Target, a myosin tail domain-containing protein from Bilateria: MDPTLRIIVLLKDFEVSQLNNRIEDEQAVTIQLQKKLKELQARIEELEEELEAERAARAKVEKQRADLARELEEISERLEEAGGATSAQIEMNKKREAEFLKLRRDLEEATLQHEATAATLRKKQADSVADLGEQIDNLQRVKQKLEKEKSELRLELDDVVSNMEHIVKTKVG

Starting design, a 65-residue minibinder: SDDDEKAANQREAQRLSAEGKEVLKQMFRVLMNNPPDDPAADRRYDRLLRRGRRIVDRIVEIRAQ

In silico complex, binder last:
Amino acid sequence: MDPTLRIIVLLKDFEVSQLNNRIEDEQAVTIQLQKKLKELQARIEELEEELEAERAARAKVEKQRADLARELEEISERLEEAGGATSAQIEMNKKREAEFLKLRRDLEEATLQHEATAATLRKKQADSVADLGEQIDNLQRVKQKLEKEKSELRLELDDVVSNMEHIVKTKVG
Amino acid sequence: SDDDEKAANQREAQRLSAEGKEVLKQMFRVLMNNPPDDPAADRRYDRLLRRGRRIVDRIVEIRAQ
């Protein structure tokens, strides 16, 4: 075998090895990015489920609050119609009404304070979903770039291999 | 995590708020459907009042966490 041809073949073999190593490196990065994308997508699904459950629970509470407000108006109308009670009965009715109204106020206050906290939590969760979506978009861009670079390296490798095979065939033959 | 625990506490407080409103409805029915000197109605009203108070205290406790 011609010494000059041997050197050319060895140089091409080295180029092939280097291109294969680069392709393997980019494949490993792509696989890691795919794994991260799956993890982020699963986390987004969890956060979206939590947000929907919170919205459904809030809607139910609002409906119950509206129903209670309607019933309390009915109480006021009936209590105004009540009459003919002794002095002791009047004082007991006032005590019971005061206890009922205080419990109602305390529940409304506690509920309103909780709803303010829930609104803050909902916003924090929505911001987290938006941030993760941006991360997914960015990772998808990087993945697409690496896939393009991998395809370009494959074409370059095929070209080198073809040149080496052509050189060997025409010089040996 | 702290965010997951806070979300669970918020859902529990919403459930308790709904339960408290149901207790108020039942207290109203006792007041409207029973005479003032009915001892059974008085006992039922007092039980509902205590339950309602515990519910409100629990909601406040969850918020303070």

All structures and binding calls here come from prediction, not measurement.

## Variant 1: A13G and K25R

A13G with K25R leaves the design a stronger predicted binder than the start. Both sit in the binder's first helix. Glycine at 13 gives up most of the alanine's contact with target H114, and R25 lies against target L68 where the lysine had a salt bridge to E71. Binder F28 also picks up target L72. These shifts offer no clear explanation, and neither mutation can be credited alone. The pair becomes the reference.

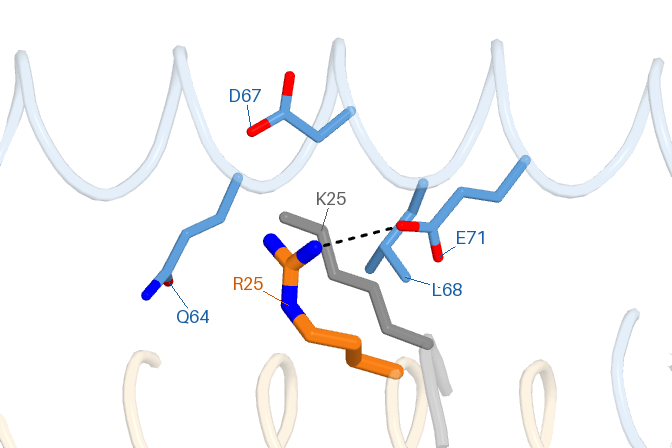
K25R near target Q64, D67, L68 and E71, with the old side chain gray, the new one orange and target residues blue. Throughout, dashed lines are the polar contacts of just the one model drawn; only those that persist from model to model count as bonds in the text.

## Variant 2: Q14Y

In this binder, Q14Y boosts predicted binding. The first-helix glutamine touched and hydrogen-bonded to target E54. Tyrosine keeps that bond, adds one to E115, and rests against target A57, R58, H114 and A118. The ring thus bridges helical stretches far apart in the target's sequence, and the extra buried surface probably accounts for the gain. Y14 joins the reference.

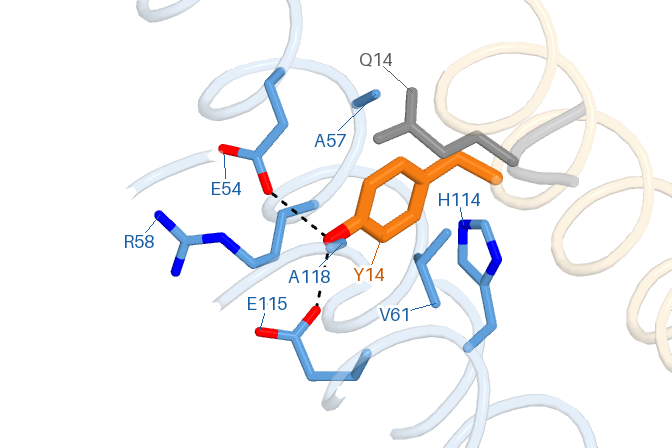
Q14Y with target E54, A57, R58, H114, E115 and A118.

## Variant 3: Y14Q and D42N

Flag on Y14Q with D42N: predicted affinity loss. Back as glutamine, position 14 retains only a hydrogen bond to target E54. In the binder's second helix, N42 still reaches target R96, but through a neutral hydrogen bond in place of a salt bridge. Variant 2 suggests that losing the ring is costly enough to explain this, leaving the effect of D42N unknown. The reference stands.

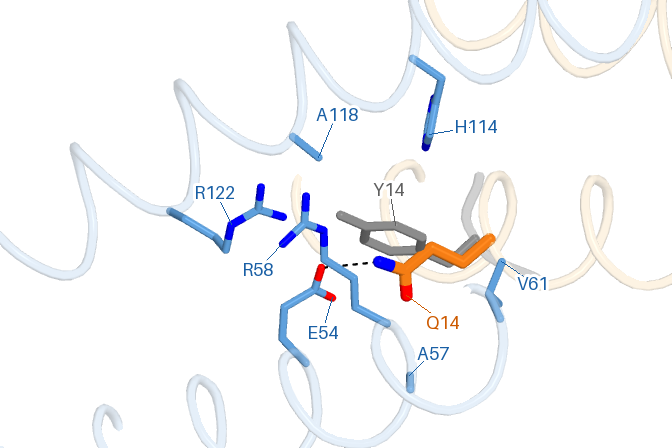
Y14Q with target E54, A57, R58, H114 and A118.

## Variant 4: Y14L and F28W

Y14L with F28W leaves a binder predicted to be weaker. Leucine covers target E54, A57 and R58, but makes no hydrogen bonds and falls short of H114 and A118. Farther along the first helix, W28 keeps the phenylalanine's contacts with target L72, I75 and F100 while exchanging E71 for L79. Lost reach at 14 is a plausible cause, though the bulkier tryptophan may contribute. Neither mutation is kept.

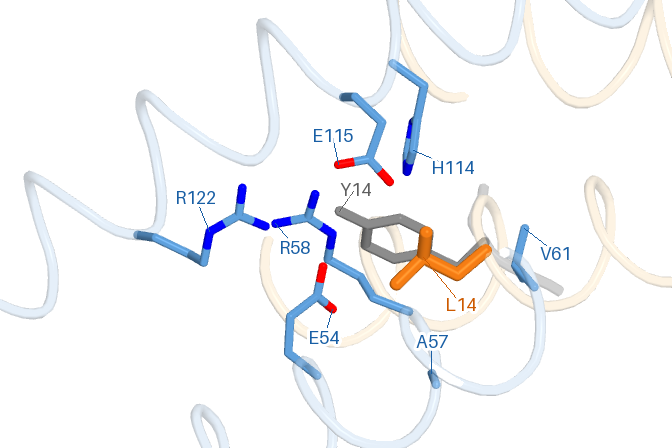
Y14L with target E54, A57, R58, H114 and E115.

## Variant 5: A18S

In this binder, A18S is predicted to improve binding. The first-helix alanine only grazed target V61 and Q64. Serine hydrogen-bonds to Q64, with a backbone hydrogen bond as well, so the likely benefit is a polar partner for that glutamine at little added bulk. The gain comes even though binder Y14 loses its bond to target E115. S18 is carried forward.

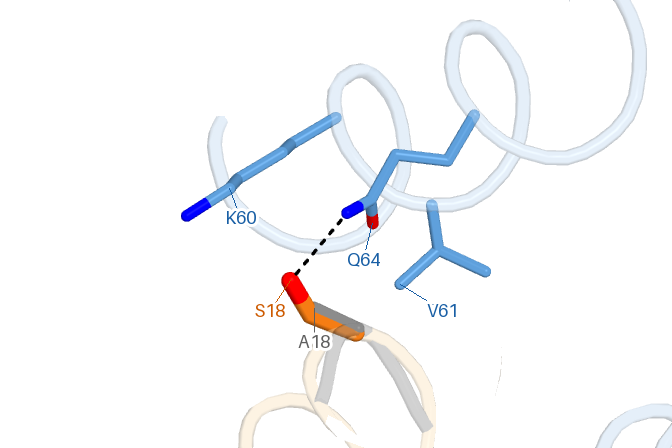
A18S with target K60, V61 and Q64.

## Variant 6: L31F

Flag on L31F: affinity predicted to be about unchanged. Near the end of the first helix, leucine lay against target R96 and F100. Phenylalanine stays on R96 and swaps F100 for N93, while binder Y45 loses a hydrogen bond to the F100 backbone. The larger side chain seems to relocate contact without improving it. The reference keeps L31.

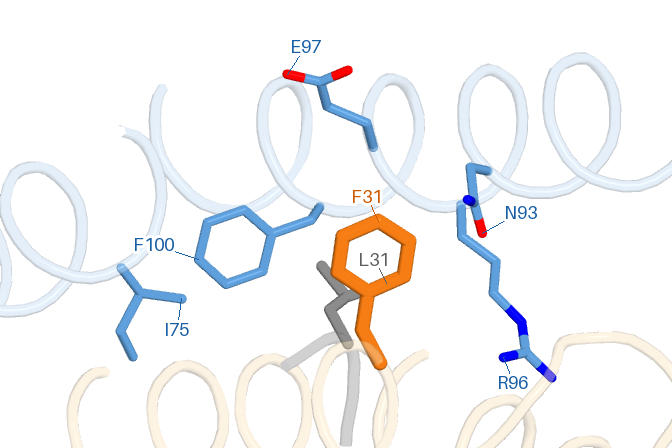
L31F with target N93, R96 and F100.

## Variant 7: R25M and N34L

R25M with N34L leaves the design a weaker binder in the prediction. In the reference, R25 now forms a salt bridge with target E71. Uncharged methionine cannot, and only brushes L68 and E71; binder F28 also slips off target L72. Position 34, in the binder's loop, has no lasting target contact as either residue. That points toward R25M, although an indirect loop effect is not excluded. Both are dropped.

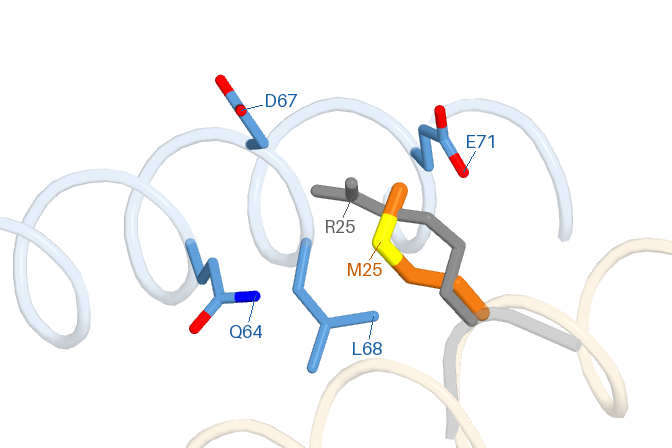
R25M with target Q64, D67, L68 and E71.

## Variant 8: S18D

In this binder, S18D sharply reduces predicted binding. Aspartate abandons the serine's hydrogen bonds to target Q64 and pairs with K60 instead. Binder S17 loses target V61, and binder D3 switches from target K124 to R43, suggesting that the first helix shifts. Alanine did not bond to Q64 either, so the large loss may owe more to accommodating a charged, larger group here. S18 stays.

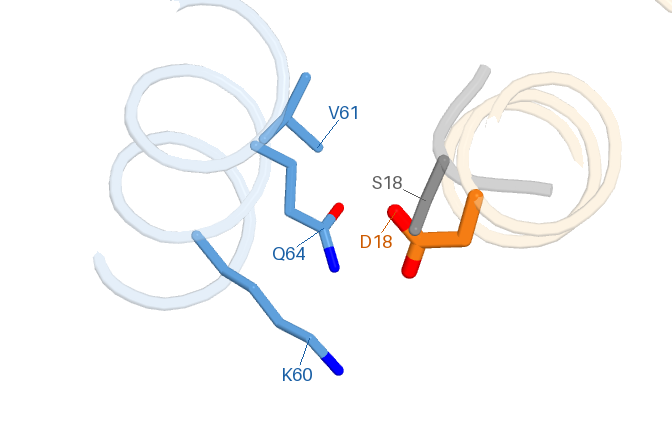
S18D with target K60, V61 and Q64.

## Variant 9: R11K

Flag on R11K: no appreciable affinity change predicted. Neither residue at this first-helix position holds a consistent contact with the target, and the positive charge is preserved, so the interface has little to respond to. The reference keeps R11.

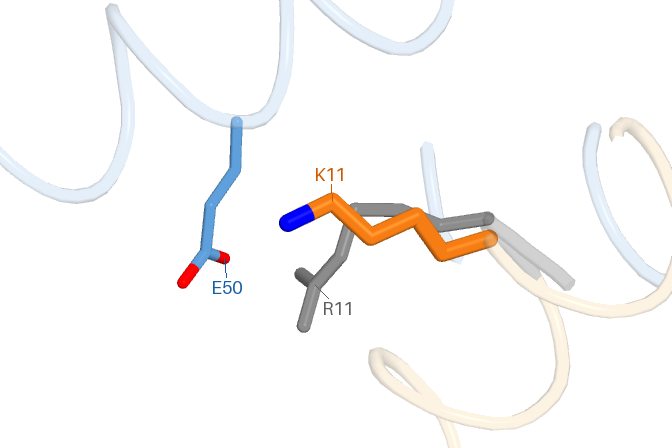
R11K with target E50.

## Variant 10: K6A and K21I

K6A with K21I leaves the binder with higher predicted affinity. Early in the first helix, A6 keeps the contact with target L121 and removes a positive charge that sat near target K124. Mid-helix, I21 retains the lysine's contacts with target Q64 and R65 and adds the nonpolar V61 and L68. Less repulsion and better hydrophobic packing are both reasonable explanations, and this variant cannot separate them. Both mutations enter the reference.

····················

Give the lines above again exactly, from the one containing "Q14Y with target" to the one containing "## Variant 5: A18S", both included, but leave out the pictures.

» **Exercise solution**
Q14Y with target E54, A57, R58, H114, E115 and A118.

## Variant 3: Y14Q and D42N

Flag on Y14Q with D42N: predicted affinity loss. Back as glutamine, position 14 retains only a hydrogen bond to target E54. In the binder's second helix, N42 still reaches target R96, but through a neutral hydrogen bond in place of a salt bridge. Variant 2 suggests that losing the ring is costly enough to explain this, leaving the effect of D42N unknown. The reference stands.

Y14Q with target E54, A57, R58, H114 and A118.

## Variant 4: Y14L and F28W

Y14L with F28W leaves a binder predicted to be weaker. Leucine covers target E54, A57 and R58, but makes no hydrogen bonds and falls short of H114 and A118. Farther along the first helix, W28 keeps the phenylalanine's contacts with target L72, I75 and F100 while exchanging E71 for L79. Lost reach at 14 is a plausible cause, though the bulkier tryptophan may contribute. Neither mutation is kept.

Y14L with target E54, A57, R58, H114 and E115.

## Variant 5: A18S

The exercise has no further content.